Policy Paper - Rebuilding Health Care
Executive Summary
Since our founding Convention in March 1957, the Ontario Federation of Labour (OFL) has consistently advocated for our vision of a universally accessible health care system for all Ontarians.
Our last comprehensive Convention policy paper on health care was: “Your Health, Your Future, Your Life - Our Vision for Health Care in Ontario” which was endorsed by delegates at our 1999 Convention. Health care was also a component of the 2003 Convention Policy Paper “Organize! For Stronger Unions, for Stronger Human Rights, for Stronger Communities”.
Our vision for health care draws on the experiences of:
- Dedicated health care workers who provide needed services, and who are profoundly troubled by the misdirection of public policy and the failures of the institutions which employ them; and
- Workers and their families who in the past used or continue to use the services of Ontario’s health care system.

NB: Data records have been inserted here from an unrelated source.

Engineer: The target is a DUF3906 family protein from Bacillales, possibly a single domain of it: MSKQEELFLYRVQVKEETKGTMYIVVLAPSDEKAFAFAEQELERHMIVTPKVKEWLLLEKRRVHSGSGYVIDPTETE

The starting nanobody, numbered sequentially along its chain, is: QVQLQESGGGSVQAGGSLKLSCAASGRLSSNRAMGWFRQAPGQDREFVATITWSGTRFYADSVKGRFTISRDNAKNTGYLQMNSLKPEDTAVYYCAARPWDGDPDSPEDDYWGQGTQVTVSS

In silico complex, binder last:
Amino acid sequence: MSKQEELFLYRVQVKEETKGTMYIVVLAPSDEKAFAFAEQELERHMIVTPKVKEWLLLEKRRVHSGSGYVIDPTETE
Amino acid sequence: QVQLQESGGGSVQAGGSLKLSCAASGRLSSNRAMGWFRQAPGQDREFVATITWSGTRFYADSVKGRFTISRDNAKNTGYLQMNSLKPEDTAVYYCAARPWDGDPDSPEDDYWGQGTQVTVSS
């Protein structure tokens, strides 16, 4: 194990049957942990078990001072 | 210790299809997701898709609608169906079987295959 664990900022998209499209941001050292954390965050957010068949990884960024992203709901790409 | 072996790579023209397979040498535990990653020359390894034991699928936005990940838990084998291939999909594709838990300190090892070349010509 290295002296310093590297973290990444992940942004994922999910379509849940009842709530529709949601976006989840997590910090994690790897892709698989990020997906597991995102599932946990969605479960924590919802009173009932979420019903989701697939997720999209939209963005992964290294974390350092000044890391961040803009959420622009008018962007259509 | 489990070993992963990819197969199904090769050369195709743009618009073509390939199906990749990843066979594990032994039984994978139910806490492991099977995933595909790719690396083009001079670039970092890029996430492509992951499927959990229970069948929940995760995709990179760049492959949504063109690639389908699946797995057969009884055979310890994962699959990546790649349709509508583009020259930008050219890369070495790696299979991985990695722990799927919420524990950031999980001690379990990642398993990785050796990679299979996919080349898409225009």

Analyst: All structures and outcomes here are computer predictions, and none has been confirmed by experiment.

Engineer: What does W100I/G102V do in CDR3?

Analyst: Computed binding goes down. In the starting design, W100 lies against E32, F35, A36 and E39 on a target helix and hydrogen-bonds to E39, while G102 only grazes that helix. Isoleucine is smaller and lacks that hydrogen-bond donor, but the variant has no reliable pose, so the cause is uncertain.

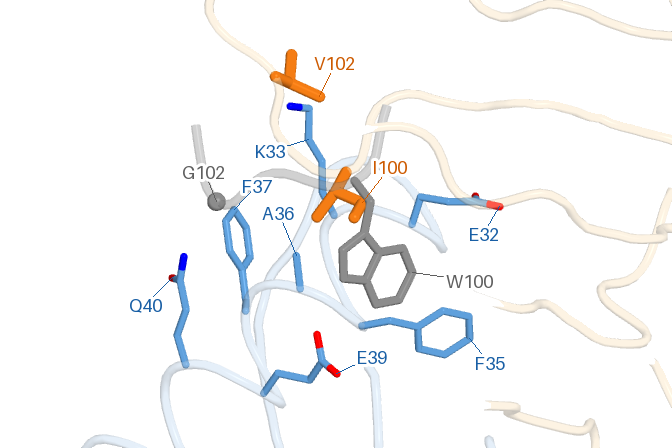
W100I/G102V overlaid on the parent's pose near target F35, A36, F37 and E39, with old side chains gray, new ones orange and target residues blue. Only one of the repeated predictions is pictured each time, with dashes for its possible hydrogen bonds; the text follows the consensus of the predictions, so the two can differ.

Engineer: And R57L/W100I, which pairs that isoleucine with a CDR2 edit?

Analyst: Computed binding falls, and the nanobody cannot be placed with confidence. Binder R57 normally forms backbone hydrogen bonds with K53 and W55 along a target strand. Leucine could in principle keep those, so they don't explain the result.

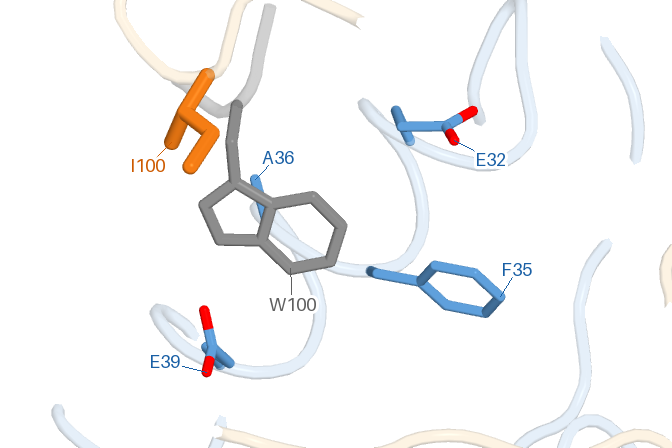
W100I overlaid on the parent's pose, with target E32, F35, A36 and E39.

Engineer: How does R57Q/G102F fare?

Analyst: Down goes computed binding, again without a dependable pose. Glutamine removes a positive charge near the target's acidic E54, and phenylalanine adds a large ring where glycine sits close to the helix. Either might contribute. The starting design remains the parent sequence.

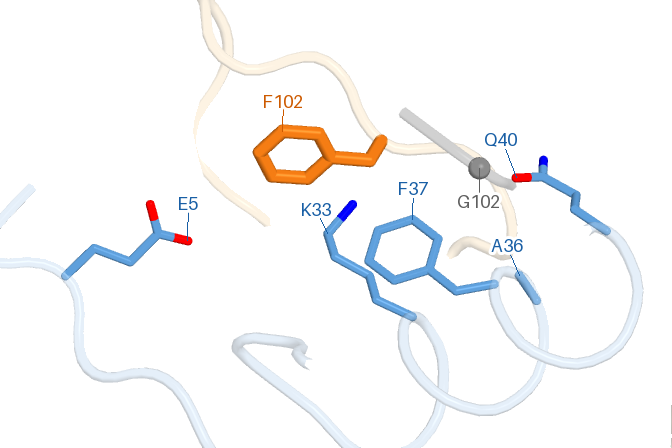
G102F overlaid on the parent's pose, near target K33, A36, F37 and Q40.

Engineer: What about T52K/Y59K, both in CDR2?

The health care system itself must be based on the principles expressed in Justice Emmet Hall’s 1964 Royal Commission on Health Services, which were reaffirmed and defined in the 1984 Canada Health Act. To quote from our 2003 Convention document, these principles are:
Public Administration
The administration of the health care insurance plan of a province or territory must be carried out on a non-profit basis by a public authority.
Comprehensiveness
All medically necessary services provided by hospitals and doctors must be insured.
Universality
All insured persons in a province or territory must be entitled to public health insurance coverage on uniform terms and conditions.
Portability
Coverage for insured services must be maintained when an insured person moves or travels within Canada or travels outside the country.
Accessibility
Reasonable access by insured persons to medically necessary hospital and physician services must be unimpeded by financial or other barriers.